The Act identifies the following transactions as affected transactions:

  • A transaction or series of transactions amounting to the disposal of all or the greater part of the assets or undertaking (“disposal”) of a regulated company;

  • An amalgamation or merger (”merger”), if it involves at least one regulated company;

  • A scheme of arrangement (“scheme”) between a regulated company and its shareholders;

  • The acquisition of, or announced intention to acquire, a beneficial interest in any voting securities of a regulated company (“acquiring a beneficial interest”);

  • The announced intention to acquire a beneficial interest in the remaining voting securities of a regulated company not already held by a person or persons acting in concert (“acquiring a beneficial interest”);

  • a mandatory offer; an

  • a compulsory acquisition.

If a company is a regulated company and the intended transaction falls within one of the above-mentioned transactions, then the Act requires that very specific requirements be met before the transaction can be implemented.
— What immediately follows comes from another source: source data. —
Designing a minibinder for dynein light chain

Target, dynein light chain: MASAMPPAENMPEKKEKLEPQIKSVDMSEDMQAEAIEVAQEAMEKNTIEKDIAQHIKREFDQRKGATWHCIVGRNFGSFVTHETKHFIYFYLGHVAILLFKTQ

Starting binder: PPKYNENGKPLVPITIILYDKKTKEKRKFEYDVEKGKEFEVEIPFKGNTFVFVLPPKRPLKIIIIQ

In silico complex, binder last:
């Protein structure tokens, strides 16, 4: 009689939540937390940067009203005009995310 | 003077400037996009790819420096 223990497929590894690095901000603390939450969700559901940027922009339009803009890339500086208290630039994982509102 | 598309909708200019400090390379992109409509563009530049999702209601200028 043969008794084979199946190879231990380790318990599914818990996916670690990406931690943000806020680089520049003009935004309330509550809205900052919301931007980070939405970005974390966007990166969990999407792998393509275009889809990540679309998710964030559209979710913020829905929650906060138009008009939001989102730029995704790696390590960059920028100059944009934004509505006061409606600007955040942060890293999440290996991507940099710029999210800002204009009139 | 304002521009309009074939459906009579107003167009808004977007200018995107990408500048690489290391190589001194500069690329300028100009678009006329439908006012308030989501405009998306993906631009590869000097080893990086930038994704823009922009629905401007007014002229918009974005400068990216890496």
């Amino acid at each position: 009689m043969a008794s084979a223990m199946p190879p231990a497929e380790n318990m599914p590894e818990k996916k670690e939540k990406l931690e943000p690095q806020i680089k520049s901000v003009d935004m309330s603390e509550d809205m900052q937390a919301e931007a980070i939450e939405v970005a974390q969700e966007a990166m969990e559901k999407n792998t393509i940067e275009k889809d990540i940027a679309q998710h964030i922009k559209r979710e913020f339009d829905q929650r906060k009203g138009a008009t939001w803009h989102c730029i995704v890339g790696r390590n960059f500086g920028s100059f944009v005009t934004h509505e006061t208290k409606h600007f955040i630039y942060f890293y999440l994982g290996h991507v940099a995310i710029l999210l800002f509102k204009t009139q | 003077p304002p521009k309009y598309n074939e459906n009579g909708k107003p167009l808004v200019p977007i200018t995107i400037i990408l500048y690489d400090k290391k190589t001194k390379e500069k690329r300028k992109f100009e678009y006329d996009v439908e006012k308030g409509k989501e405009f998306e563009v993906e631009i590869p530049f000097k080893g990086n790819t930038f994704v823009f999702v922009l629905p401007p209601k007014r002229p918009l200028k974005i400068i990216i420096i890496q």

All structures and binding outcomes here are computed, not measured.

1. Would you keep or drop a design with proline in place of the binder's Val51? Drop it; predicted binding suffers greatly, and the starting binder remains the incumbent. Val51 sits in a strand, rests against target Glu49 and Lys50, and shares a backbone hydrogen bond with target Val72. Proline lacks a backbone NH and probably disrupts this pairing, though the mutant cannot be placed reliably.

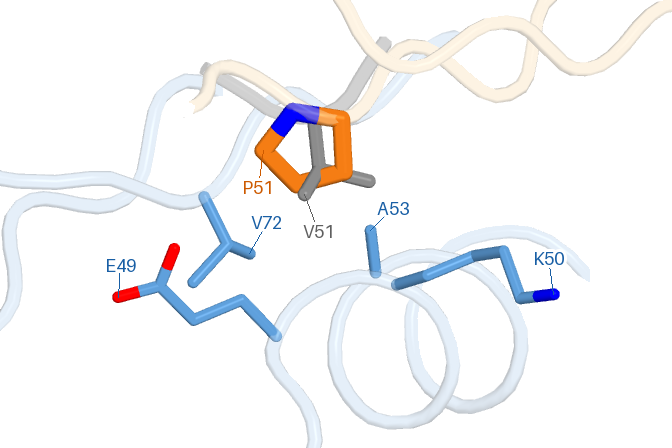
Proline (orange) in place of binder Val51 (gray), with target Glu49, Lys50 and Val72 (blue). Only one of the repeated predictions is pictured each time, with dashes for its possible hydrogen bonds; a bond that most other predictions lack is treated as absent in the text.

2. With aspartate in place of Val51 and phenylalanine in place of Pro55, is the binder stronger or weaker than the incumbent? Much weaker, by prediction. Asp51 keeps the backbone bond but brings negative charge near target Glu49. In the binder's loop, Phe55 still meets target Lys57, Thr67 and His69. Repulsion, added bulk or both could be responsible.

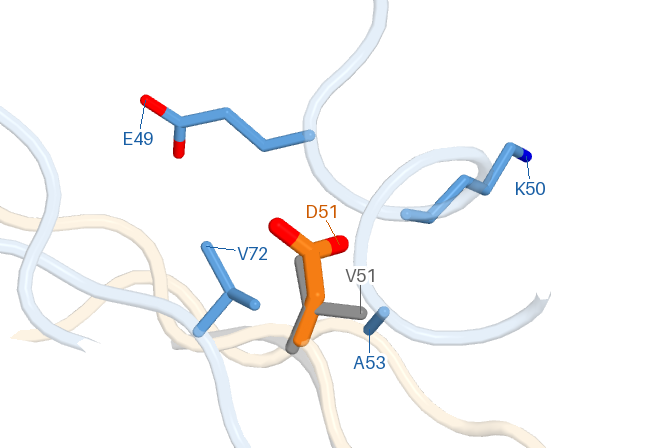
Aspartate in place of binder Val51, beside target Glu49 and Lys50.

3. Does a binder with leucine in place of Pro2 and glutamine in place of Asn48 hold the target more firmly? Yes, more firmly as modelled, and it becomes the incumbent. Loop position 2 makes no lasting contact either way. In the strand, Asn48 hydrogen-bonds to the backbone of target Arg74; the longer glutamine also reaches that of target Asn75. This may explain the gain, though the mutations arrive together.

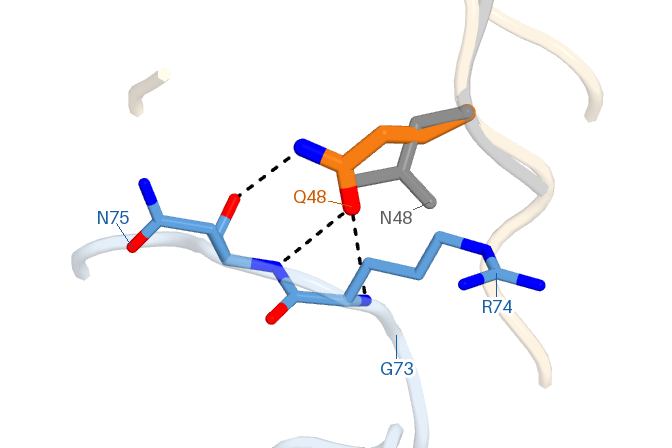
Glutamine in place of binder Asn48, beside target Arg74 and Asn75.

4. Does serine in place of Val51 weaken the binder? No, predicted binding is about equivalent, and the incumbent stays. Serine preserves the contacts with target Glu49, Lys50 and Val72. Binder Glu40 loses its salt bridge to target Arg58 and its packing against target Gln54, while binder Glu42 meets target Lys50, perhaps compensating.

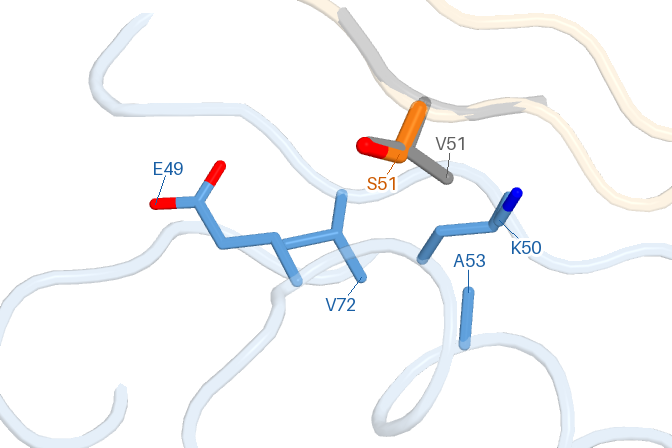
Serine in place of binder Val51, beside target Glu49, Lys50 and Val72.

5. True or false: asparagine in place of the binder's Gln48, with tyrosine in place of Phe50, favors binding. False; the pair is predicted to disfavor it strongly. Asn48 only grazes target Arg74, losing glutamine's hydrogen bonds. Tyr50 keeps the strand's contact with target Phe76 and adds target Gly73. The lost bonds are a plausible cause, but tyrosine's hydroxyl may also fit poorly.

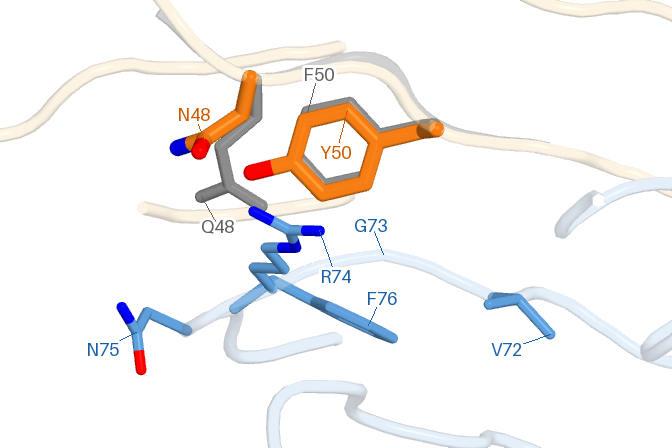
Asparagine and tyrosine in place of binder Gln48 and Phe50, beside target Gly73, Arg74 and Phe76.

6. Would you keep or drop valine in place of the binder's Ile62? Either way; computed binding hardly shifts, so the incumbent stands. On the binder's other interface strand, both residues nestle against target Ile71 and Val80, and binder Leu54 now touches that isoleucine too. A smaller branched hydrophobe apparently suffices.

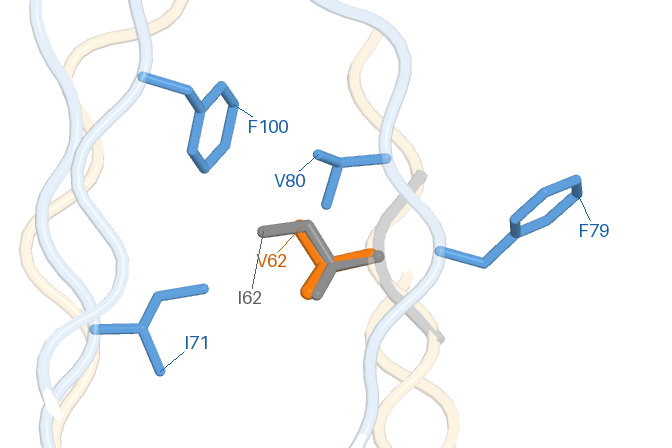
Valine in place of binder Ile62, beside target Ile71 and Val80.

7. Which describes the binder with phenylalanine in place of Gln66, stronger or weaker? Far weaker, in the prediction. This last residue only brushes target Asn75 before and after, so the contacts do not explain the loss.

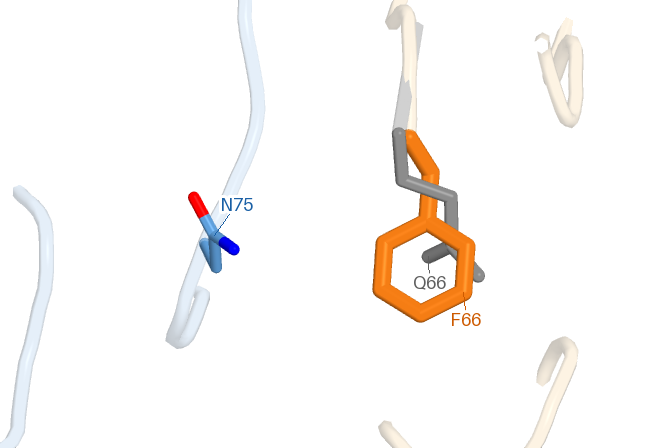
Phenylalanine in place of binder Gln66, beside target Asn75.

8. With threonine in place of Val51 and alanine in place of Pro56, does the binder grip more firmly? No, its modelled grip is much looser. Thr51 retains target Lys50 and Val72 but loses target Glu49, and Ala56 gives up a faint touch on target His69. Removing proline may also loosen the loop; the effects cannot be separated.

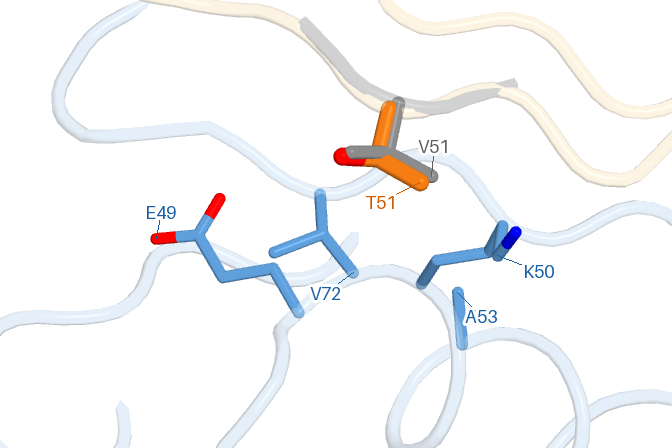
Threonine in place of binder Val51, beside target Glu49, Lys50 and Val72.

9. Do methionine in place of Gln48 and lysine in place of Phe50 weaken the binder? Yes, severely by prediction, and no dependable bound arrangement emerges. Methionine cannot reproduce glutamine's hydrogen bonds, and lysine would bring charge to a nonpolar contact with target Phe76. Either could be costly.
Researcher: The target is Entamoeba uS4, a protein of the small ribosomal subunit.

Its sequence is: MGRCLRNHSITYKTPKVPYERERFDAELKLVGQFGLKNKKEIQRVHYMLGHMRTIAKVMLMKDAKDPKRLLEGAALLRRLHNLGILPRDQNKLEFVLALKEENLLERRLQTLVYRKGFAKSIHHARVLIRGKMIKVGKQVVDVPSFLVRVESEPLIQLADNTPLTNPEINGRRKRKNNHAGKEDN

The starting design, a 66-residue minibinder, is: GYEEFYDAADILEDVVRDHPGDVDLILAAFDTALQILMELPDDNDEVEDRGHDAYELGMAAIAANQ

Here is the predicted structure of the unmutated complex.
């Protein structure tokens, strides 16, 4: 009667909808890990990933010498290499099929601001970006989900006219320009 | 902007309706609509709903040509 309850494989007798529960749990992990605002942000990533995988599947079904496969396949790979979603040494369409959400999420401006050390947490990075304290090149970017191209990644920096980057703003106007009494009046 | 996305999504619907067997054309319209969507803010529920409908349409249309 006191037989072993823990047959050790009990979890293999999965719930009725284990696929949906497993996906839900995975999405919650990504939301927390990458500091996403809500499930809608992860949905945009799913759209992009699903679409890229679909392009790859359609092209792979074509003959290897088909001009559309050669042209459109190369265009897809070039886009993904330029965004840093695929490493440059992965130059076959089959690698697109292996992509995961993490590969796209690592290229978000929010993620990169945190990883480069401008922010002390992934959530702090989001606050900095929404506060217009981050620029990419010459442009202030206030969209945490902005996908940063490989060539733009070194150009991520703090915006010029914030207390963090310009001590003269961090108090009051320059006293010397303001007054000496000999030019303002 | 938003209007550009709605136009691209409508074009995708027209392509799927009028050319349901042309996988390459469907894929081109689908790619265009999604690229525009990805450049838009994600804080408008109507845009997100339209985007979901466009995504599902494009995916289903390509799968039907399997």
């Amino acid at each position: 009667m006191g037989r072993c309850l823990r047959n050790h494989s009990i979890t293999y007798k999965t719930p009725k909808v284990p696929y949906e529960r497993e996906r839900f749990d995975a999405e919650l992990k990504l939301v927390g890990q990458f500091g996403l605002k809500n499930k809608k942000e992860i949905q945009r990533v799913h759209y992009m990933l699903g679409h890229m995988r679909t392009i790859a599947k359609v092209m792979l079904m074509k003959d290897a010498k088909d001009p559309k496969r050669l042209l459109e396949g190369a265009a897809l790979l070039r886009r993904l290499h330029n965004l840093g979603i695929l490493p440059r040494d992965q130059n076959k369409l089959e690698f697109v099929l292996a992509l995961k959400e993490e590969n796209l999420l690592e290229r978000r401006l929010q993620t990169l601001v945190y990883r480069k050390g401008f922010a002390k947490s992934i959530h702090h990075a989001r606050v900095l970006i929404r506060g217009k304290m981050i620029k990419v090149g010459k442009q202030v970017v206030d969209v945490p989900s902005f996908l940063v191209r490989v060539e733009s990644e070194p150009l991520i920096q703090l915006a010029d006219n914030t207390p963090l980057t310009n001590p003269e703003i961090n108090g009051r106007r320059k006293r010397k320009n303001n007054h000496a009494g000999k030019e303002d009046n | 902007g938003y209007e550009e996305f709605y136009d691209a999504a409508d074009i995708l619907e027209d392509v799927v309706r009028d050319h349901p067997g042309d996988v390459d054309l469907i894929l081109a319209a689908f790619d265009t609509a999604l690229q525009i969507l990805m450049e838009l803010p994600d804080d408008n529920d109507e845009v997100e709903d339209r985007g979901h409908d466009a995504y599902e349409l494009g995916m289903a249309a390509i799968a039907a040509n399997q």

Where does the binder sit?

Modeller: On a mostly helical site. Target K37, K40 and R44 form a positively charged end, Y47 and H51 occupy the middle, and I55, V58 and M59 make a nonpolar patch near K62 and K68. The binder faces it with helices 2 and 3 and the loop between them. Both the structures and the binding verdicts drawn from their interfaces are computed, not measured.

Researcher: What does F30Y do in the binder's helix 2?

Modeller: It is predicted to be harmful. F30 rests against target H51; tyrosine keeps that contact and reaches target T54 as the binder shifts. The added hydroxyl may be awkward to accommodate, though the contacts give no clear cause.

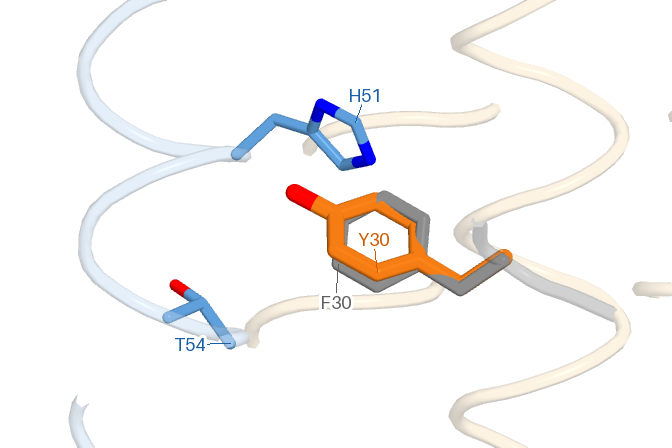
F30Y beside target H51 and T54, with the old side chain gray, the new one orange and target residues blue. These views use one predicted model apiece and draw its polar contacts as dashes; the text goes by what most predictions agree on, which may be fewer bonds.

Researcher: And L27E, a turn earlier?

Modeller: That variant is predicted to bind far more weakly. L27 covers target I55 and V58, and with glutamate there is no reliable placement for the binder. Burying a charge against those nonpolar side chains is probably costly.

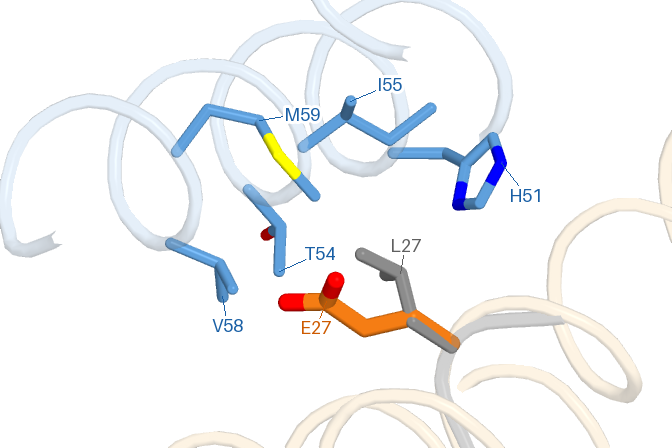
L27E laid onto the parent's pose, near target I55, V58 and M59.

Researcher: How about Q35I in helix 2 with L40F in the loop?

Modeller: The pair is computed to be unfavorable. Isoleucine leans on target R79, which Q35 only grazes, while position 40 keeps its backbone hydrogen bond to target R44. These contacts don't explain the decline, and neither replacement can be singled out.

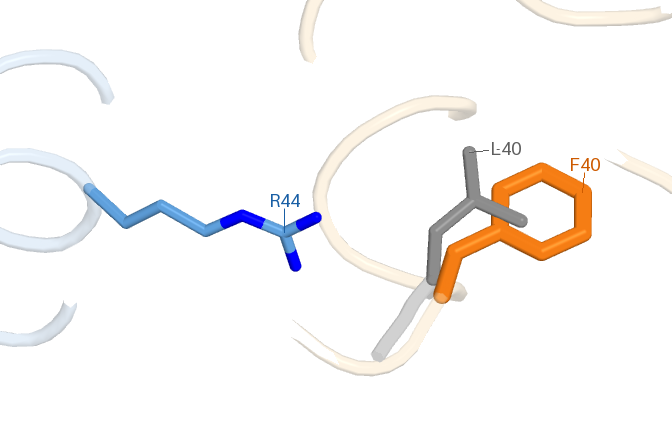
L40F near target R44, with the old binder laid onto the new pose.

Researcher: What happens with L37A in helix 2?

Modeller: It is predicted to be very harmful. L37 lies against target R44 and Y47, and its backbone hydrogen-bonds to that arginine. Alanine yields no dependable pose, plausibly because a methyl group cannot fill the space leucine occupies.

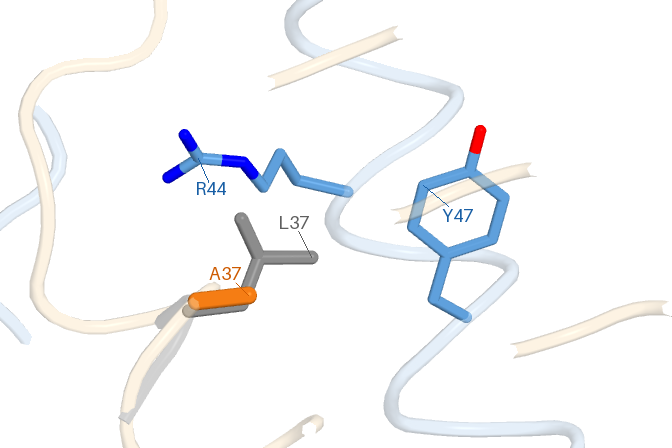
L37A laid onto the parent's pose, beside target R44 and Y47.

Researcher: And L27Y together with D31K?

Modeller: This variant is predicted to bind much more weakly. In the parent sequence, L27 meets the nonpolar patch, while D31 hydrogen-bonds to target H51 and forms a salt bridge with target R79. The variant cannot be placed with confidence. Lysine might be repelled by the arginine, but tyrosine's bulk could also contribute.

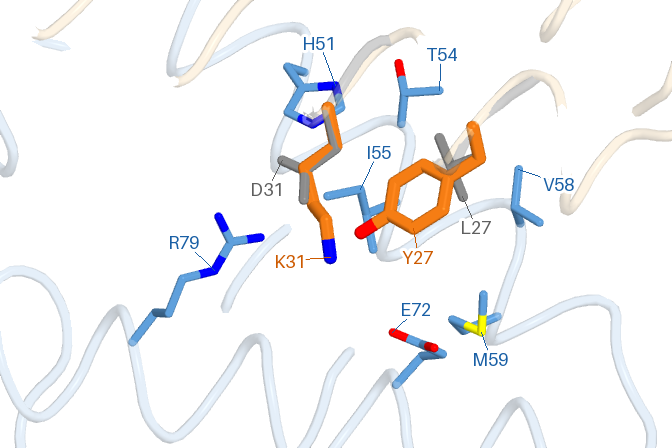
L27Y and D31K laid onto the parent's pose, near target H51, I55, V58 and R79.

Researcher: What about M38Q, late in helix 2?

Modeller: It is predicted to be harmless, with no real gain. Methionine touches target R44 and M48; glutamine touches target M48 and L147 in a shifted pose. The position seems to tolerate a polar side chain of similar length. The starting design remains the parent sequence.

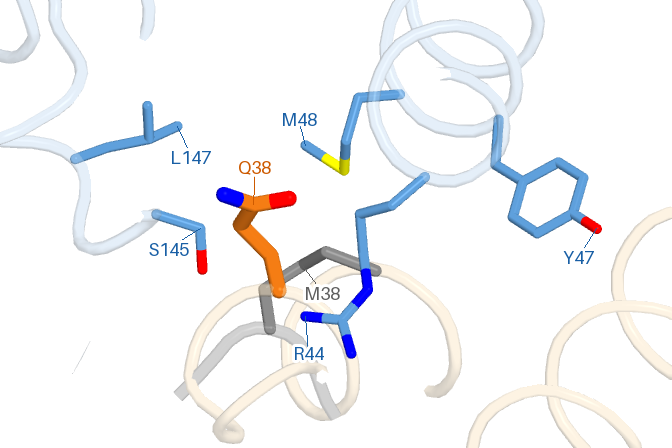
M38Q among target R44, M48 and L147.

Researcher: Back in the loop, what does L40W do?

In some instances the board of directors is even required by the Act to take or refrain from taking certain action.

While the requirements vary depending on the type of affected transaction, there are also general requirements that apply to all of the transactions; these include passing of special resolutions, and obtaining a compliance certificate from the Takeover Regulation Panel unless the transaction has been exempted by the Panel.

If none of the companies involved in the transaction fall within the definition of a regulated company, then one must consider whether the type of transaction being entered into constitutes a “fundamental transaction”.

Fundamental Transactions

Fundamental Transactions are dealt with in Part A of Chapter 5 of the Act and are divided into three specific transactions namely:

  • Disposal or sale of all or the greater part of the assets or undertaking of a company.

  • Amalgamation or merger with another company.

  • Implementation of a scheme of arrangement.

As in the case with affected transactions, the Act sets out very specific requirements for each of the three fundamental transactions. Passing of certain special resolutions are required as well as ensuring that the solvency and liquidity test is satisfied before the transaction is entered into.

If the transaction is neither an affected transaction nor a fundamental transaction then, the parties to the transaction need only ensure that any requirements set out in their respective memorandums of incorporation are complied with.

It is therefore very important to ensure that a transaction is properly categorised and carefully considered in the Act to ensure compliance with all requirements and successful implementation of the transaction.